Start of Records supplied

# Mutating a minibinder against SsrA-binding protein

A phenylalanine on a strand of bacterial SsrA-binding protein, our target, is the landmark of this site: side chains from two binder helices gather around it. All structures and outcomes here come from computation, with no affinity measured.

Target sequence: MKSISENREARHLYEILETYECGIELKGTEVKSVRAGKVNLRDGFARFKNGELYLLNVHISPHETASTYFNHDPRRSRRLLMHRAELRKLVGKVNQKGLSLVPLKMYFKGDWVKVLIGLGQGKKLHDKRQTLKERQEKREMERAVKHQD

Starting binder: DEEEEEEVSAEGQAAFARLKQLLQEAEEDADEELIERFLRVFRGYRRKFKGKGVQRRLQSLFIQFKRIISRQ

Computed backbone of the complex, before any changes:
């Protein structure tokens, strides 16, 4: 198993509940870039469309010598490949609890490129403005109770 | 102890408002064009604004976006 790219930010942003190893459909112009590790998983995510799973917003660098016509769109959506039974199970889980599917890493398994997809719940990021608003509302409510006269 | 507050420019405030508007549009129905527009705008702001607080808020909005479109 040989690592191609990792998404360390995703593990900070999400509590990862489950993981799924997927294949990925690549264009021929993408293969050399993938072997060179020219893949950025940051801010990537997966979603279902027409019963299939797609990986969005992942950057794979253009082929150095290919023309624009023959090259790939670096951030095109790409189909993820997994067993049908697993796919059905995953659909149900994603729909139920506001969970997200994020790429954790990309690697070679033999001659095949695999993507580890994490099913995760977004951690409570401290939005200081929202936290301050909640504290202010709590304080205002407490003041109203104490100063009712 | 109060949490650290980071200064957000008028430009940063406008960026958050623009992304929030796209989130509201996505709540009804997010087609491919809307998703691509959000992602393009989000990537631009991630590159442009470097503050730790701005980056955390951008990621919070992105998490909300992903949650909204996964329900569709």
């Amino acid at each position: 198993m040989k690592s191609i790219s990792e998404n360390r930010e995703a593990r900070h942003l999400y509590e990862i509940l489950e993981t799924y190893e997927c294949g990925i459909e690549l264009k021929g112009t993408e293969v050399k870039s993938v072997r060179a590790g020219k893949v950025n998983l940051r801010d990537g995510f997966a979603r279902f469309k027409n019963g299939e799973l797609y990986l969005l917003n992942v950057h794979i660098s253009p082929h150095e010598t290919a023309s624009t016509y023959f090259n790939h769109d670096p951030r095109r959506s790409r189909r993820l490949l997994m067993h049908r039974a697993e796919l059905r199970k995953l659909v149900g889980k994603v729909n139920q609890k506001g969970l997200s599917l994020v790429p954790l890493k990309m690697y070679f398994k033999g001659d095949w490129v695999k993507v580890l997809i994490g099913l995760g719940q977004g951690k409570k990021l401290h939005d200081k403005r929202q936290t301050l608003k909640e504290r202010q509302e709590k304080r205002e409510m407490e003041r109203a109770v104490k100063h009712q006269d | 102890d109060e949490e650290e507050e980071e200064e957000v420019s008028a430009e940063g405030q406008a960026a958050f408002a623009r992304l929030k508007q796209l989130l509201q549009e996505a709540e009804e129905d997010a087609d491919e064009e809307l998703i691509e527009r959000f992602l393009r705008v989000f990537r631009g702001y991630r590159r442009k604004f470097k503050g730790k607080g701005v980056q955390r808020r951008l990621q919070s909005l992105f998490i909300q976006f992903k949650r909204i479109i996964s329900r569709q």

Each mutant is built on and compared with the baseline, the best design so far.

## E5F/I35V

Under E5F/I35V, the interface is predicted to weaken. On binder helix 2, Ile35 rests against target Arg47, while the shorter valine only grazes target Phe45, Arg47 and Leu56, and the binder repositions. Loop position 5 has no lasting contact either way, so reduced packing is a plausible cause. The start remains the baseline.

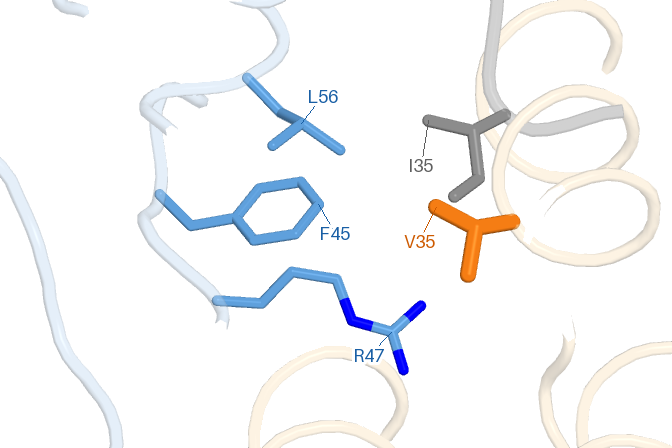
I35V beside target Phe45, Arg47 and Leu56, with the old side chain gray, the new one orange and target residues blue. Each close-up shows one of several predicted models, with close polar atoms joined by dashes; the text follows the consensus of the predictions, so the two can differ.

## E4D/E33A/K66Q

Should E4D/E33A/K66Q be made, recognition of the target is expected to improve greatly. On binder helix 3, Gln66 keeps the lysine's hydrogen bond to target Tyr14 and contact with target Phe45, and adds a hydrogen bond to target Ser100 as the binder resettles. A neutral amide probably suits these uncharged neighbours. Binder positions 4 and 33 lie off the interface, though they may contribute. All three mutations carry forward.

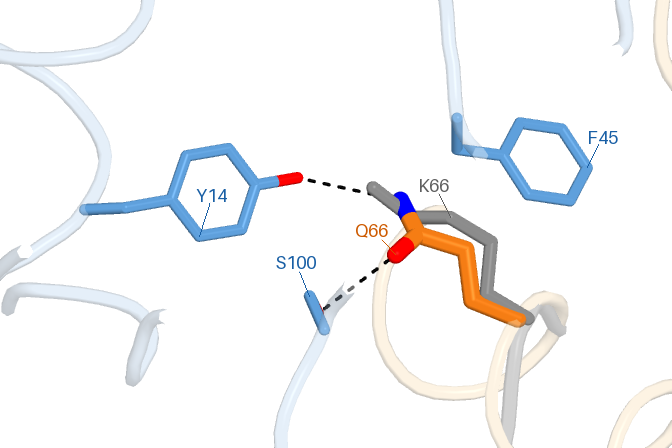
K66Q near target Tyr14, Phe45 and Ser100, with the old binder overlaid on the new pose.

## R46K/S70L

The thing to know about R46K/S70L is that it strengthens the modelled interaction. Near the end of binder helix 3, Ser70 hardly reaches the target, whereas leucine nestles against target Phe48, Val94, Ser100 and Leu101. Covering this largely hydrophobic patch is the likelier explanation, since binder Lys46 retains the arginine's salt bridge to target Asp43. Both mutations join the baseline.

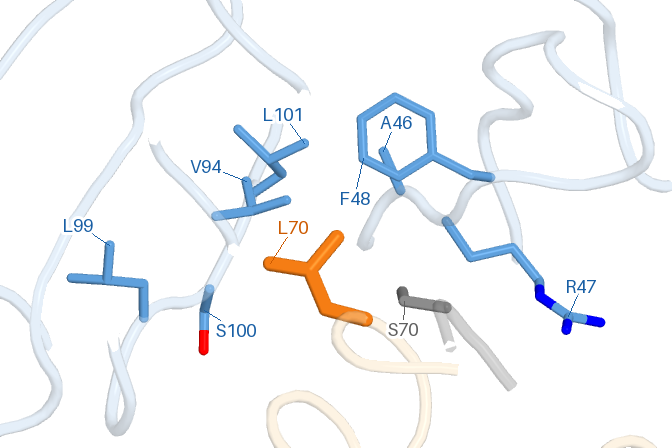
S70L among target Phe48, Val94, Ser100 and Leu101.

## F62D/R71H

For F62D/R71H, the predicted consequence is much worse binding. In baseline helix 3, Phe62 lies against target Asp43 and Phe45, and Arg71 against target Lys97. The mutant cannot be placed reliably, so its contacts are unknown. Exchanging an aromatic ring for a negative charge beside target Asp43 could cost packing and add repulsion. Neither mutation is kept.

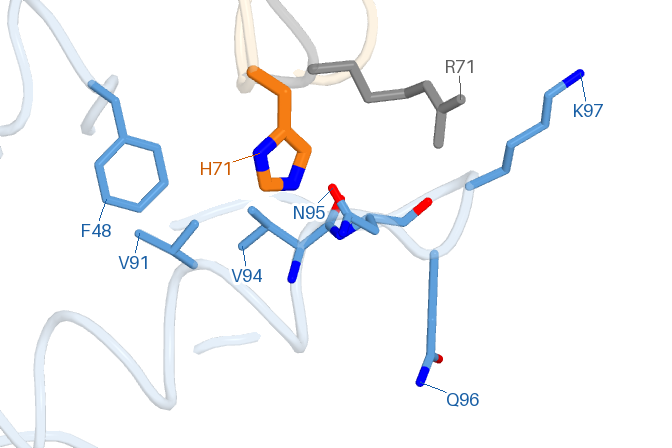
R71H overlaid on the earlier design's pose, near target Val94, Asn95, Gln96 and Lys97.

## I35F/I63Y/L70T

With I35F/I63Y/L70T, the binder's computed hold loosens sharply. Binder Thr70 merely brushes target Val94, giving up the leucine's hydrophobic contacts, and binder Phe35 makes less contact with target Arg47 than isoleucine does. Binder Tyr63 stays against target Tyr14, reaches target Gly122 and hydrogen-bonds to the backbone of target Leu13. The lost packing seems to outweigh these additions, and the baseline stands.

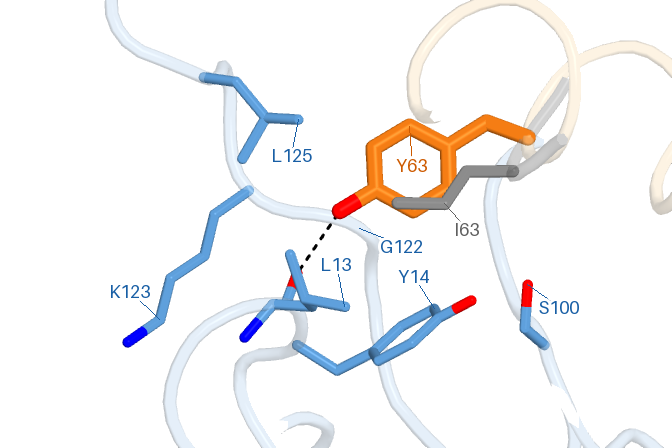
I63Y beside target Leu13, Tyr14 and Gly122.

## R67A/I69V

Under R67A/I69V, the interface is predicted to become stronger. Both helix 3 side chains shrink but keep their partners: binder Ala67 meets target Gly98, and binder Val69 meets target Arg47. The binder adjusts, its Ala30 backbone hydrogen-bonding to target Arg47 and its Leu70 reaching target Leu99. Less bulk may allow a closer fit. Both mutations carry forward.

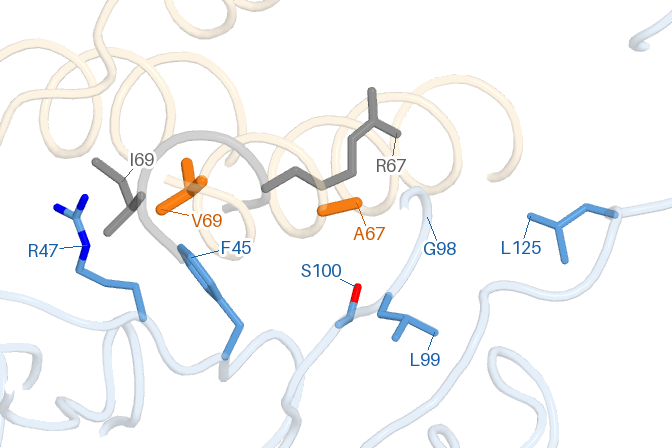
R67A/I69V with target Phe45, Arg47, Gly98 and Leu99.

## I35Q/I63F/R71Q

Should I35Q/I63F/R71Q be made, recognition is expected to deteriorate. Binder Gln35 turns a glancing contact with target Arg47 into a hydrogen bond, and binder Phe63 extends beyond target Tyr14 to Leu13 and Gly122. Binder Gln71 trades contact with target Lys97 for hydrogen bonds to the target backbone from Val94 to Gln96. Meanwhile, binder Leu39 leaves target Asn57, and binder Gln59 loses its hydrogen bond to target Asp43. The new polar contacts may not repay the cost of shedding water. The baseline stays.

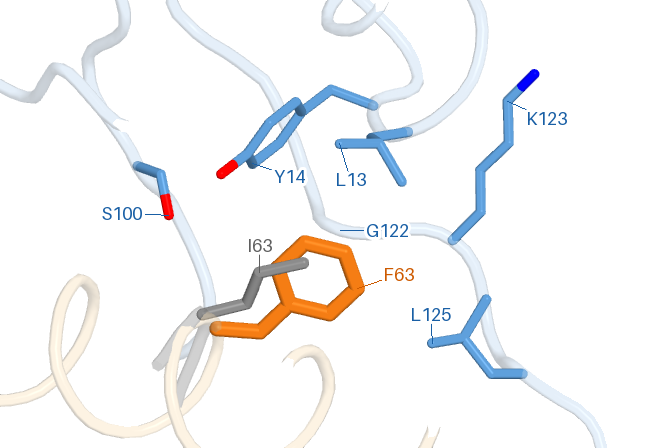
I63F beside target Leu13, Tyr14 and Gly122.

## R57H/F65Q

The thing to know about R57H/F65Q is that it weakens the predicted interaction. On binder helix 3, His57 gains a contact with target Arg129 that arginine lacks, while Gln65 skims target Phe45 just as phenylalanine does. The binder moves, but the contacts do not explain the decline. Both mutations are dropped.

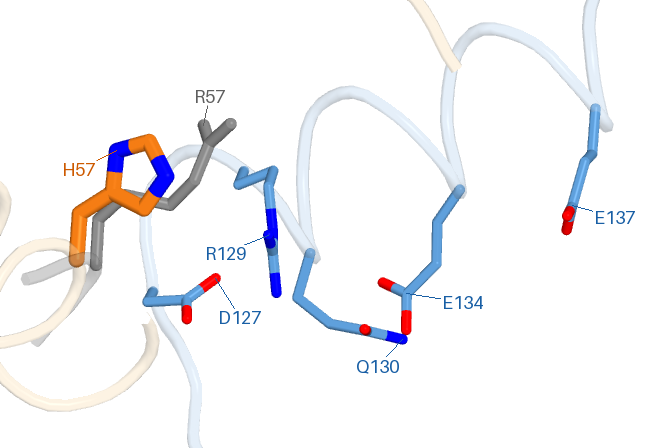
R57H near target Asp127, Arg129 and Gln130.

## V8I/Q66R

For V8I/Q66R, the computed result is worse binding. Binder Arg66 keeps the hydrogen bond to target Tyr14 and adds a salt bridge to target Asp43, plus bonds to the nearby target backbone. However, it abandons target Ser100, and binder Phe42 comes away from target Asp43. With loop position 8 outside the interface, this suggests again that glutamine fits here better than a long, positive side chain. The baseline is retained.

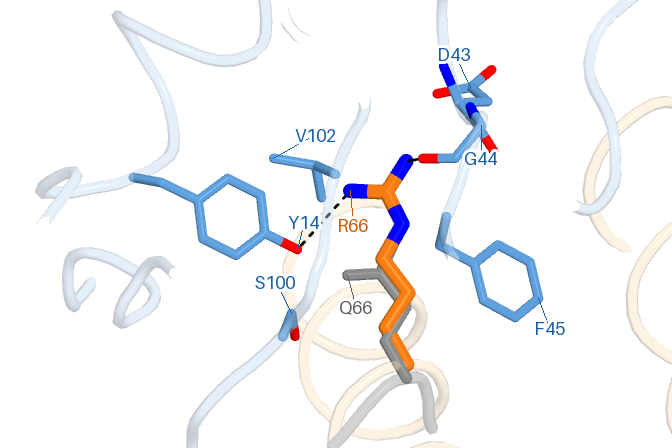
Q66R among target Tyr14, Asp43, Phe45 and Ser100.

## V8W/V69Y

End of Records supplied

Please set down, exactly and with no pictures, the lines in the entries above starting at the one holding "## E4D/E33A/K66Q" and ending at the one holding "## R46K/S70L", ends included.

→ Answer for the task
## E4D/E33A/K66Q

Should E4D/E33A/K66Q be made, recognition of the target is expected to improve greatly. On binder helix 3, Gln66 keeps the lysine's hydrogen bond to target Tyr14 and contact with target Phe45, and adds a hydrogen bond to target Ser100 as the binder resettles. A neutral amide probably suits these uncharged neighbours. Binder positions 4 and 33 lie off the interface, though they may contribute. All three mutations carry forward.

K66Q near target Tyr14, Phe45 and Ser100, with the old binder overlaid on the new pose.

## R46K/S70L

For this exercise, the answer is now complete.